> [What this task involves] Taking the data below, please print only the lines from the line holding "## Glu32Tyr and Leu110Val" to the line holding "## Ser29Asp and Leu110Ile", inclusive, with pictures omitted.

─── Material provided ───

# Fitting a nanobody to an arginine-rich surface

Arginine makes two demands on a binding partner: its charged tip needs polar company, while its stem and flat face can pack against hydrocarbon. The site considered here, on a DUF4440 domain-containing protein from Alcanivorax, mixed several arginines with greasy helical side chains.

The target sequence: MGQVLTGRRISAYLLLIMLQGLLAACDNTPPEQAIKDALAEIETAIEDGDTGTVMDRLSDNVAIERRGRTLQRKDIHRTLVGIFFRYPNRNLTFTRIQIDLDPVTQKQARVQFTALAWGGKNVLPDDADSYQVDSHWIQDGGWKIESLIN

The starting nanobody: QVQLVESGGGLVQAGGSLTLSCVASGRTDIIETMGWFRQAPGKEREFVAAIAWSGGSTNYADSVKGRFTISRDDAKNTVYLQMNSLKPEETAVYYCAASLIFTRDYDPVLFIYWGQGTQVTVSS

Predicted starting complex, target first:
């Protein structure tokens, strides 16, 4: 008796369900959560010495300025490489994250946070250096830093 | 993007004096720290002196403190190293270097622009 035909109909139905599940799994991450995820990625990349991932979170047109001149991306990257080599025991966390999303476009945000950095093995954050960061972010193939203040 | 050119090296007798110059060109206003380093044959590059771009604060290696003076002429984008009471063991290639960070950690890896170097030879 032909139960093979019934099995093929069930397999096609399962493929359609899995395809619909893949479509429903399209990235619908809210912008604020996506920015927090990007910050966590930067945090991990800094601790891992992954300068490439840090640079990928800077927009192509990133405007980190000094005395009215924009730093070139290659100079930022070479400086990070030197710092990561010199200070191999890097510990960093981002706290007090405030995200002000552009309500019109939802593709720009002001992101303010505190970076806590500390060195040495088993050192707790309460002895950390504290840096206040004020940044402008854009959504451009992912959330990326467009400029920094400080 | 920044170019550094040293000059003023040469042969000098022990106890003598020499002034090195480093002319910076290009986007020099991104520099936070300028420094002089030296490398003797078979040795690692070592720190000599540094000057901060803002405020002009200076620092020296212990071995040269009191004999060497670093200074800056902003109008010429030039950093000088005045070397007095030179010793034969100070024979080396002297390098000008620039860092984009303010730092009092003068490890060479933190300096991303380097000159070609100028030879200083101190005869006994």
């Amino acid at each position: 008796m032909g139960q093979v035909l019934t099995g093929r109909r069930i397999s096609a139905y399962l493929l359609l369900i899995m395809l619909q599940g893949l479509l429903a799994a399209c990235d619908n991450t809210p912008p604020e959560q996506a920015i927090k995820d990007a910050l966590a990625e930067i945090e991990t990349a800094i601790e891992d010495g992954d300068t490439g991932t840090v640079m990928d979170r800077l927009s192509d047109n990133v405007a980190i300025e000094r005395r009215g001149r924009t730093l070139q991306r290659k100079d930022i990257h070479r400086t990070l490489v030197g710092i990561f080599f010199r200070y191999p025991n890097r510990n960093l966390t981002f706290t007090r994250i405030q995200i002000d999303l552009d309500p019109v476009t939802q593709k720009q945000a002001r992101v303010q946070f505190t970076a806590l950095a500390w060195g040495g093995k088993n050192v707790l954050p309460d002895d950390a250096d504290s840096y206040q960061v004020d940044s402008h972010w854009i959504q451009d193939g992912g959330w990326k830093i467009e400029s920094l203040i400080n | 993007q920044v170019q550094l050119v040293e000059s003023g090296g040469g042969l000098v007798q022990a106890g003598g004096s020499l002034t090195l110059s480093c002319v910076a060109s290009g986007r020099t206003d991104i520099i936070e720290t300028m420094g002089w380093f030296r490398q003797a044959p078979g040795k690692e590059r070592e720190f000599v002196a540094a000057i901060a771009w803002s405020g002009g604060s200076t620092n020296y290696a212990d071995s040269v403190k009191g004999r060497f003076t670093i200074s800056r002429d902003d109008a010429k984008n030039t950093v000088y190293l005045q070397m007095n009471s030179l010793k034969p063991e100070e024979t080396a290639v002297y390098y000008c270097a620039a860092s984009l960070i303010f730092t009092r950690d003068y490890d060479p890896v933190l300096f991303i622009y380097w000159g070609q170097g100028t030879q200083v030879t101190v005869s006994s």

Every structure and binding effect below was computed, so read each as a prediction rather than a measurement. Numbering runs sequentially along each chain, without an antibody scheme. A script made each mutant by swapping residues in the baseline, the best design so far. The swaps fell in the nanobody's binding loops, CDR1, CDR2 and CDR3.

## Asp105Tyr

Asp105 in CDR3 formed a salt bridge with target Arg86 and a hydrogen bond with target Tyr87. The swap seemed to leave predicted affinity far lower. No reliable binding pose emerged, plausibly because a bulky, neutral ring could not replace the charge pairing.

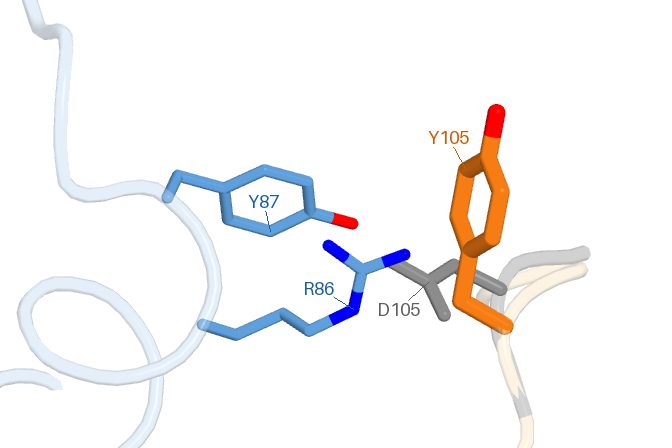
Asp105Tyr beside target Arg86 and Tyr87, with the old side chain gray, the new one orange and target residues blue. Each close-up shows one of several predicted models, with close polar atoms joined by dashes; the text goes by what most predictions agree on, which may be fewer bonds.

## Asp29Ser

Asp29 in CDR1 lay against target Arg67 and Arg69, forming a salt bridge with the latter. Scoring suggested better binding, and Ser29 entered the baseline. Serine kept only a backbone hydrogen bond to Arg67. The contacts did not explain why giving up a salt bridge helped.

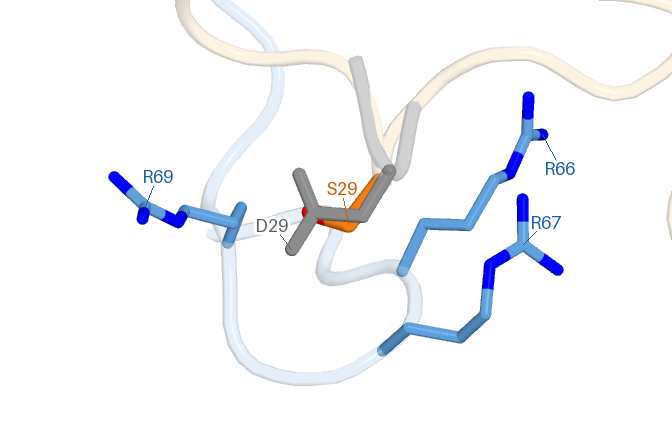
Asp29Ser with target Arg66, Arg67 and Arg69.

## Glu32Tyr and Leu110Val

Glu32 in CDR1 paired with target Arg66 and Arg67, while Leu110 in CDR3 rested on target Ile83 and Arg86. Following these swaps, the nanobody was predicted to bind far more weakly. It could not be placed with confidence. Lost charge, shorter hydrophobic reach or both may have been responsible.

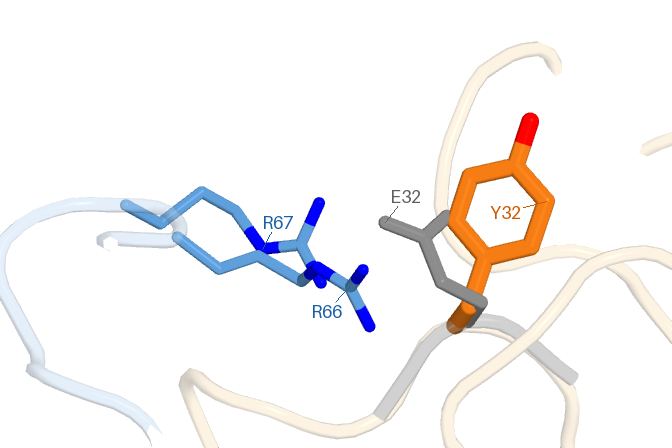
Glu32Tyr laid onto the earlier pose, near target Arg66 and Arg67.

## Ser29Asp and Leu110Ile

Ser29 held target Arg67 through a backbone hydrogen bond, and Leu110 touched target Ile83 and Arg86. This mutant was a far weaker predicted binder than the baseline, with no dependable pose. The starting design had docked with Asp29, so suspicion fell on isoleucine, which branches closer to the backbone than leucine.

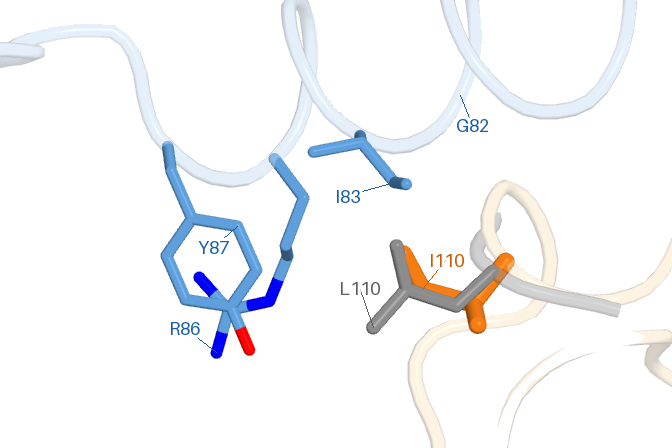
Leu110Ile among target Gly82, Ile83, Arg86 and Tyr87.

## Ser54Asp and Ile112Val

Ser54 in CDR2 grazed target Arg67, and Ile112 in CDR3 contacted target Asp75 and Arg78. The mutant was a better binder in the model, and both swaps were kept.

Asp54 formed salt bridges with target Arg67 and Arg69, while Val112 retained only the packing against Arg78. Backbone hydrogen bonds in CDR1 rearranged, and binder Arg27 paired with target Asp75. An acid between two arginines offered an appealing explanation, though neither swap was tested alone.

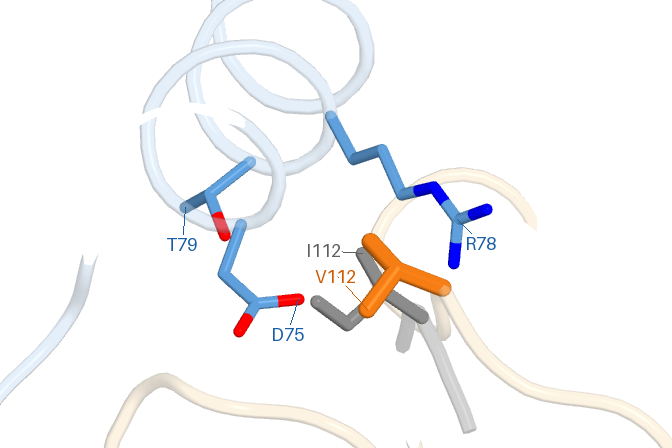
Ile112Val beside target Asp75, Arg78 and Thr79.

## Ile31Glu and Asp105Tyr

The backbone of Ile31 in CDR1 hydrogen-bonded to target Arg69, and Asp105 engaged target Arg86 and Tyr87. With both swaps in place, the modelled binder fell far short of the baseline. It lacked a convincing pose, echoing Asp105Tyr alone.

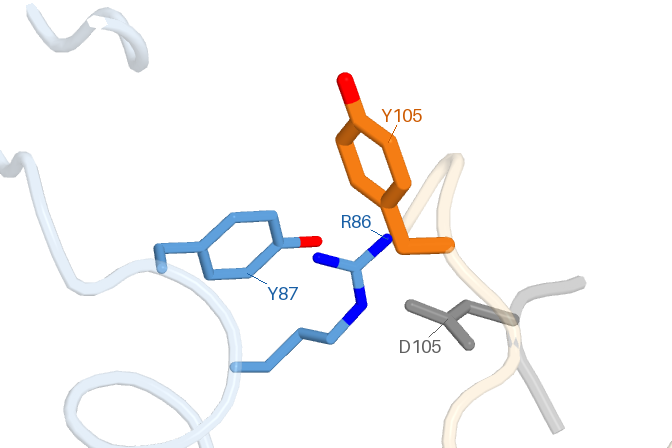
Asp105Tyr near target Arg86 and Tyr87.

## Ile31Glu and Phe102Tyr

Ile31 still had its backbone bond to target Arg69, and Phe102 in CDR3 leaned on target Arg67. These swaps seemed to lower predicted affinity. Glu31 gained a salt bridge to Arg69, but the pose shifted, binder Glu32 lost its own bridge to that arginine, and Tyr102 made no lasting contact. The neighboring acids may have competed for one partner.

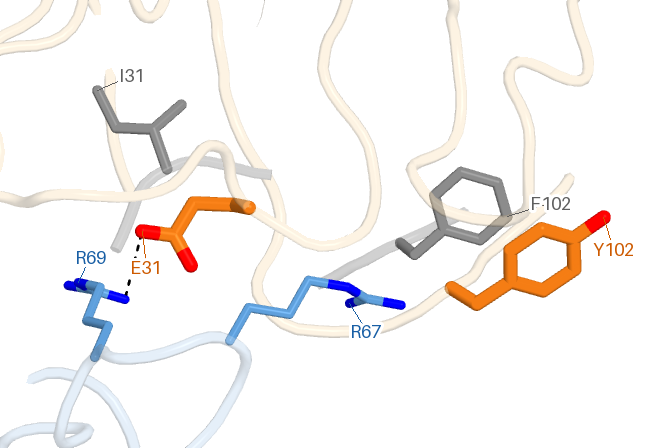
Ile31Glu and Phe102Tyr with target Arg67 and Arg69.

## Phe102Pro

───

> [Problem solution]
## Glu32Tyr and Leu110Val

Glu32 in CDR1 paired with target Arg66 and Arg67, while Leu110 in CDR3 rested on target Ile83 and Arg86. Following these swaps, the nanobody was predicted to bind far more weakly. It could not be placed with confidence. Lost charge, shorter hydrophobic reach or both may have been responsible.

Glu32Tyr laid onto the earlier pose, near target Arg66 and Arg67.

## Ser29Asp and Leu110Ile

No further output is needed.